III. So, lastly, we have here the revelation of our Lord as the Reuniter of parted hearts.

That is a wonderfully beautiful touch, evidently coming from an eye-witness—‘He delivered him to his mother.’ That was what it had all been done for. The mighty miracle was wrought that that poor weeping woman might be comforted.

May we not go a step further? May we not say, If Jesus Christ was so mindful of the needs of a sorrowful solitary soul here upon earth, will He be less mindful of the enduring needs of loving hearts yonder in the heavens? If He raised this boy from the dead that his mother’s arms might twine round him again, and his mother’s heart be comforted, will He not in that great Resurrection give back dear ones to empty, outstretched arms, and thereby quiet hungry hearts?

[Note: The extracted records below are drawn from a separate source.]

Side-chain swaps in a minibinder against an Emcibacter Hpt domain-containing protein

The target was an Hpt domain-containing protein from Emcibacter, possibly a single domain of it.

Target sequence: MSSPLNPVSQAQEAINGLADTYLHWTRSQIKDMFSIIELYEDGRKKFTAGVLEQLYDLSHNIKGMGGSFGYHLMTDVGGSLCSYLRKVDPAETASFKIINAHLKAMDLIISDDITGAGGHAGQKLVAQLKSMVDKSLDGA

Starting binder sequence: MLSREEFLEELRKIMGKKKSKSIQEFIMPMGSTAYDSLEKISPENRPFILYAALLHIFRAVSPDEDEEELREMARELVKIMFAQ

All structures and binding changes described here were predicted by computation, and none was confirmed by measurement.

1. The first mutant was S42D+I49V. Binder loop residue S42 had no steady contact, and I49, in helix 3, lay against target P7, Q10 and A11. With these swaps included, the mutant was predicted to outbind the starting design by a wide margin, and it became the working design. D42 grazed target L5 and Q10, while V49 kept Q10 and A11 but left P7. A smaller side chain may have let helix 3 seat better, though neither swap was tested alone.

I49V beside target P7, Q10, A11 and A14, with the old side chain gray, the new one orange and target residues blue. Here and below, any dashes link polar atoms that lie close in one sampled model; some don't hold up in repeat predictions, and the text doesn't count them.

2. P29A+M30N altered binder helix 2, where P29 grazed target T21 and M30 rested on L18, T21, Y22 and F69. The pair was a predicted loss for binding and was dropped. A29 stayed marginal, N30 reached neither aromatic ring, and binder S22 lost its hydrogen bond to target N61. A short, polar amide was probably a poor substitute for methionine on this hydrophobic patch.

It is impossible to suppose that, continuing ourselves, we should be deprived of our loves. These are too deeply engrained and enwrought into the very texture of our being for that to be possible. And it is as impossible that, in the great day and blessed world where all lost treasures are found, hearts that have been sad and solitary here for many a day shall not clasp again the souls of their souls—‘and with God be the rest.’

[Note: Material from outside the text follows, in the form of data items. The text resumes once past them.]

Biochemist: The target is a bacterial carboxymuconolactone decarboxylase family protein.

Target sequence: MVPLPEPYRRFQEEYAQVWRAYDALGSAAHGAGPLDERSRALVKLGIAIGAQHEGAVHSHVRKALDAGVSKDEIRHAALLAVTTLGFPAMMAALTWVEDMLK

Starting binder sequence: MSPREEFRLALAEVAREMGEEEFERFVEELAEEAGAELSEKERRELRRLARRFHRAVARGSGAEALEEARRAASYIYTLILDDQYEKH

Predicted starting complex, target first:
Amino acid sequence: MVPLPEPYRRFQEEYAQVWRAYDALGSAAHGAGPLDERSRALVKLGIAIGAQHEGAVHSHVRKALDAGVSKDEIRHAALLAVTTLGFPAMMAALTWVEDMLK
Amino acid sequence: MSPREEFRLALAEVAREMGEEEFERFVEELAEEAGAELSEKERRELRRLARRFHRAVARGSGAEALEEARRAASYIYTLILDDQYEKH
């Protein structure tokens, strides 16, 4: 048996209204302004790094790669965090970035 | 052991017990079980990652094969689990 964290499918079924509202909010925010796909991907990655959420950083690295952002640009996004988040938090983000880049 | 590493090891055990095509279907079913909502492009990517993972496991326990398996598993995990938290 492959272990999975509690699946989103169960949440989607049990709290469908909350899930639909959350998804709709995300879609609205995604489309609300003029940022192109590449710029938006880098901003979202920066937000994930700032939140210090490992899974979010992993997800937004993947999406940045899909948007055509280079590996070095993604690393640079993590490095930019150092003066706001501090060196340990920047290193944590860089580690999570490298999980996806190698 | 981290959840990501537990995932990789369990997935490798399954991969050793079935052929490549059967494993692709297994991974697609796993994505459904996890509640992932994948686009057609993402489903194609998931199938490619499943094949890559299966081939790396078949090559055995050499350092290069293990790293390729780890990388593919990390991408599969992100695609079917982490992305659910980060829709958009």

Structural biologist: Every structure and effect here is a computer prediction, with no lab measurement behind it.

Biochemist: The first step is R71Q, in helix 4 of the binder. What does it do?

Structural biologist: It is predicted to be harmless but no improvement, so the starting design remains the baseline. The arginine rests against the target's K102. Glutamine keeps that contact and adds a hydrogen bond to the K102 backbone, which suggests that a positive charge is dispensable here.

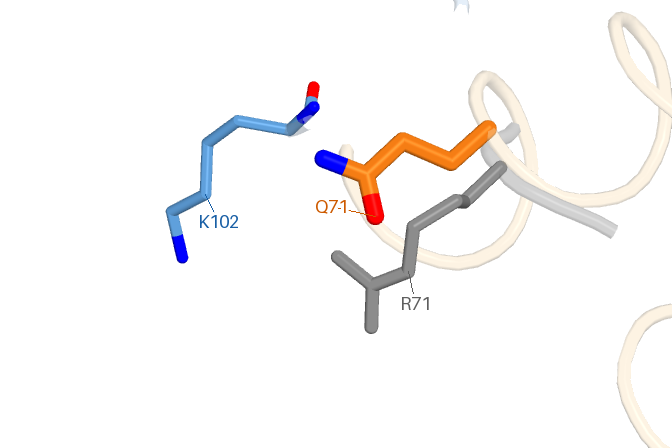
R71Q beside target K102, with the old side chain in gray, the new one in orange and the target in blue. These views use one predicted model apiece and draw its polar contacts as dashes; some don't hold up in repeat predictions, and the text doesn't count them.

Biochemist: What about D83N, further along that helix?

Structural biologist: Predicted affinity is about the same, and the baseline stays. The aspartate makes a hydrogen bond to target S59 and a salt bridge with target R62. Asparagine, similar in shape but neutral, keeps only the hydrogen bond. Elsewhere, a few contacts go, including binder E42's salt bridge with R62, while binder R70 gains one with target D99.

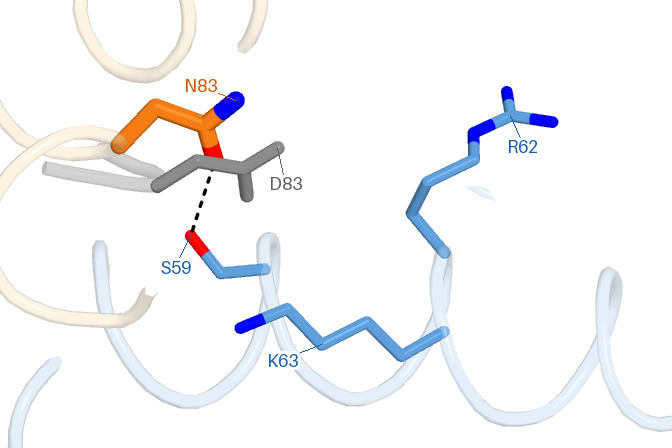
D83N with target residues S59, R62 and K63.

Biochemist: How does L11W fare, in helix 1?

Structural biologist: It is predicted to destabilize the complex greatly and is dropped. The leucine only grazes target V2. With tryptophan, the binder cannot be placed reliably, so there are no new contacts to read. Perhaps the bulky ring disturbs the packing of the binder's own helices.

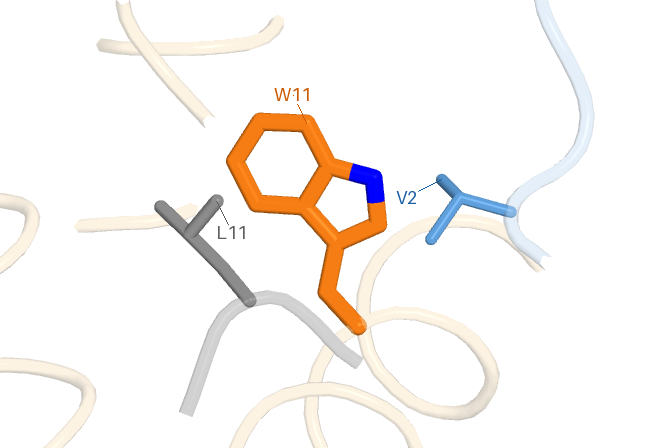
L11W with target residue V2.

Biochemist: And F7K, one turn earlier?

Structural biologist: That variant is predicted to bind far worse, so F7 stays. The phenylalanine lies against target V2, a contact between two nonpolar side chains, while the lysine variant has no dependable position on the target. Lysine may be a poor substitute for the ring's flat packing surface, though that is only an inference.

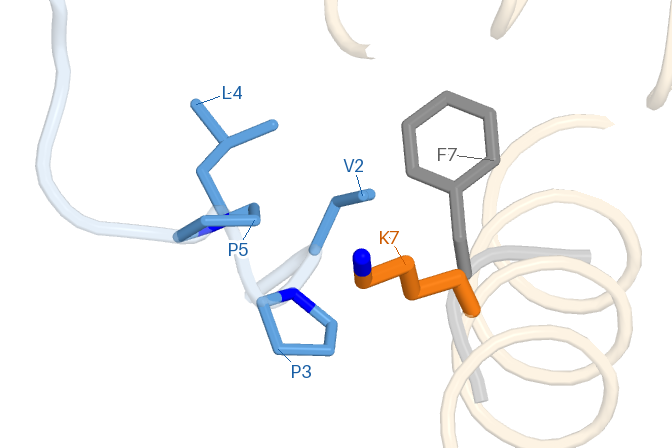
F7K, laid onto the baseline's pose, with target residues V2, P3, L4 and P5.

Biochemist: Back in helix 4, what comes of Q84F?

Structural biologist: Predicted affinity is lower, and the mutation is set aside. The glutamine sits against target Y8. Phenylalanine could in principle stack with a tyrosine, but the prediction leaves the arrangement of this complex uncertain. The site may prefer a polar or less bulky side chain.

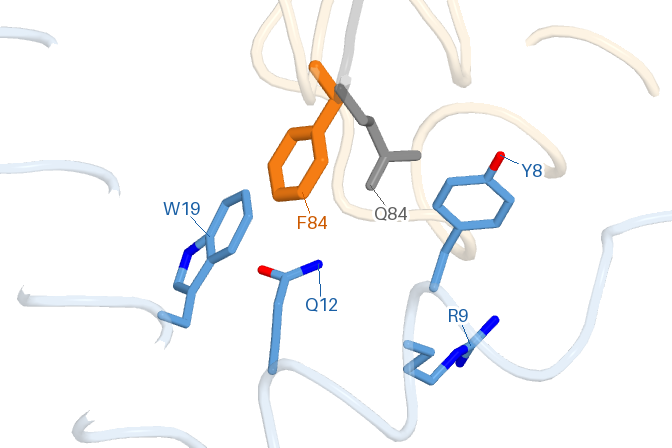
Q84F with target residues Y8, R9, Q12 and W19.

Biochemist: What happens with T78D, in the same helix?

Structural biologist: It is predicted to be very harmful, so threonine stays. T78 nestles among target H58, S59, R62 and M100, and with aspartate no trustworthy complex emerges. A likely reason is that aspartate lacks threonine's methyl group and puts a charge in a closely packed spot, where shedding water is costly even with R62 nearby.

So, though we know very little, surely we may take the comfort of such a thought as this, which should be very blessed and sweet to some of us, and with some assurance of hope may feel that the risen boy at the gate of Nain was not the last lost one whom Christ, with a smile, will deliver to the hearts that mourn for them, and there we ‘shall clasp inseparable hands with joy and bliss in over-measure for ever.’ ‘And so shall we’—they and I, for that is what we means—’ so shall we ever be with the Lord. Wherefore comfort one another with these words.’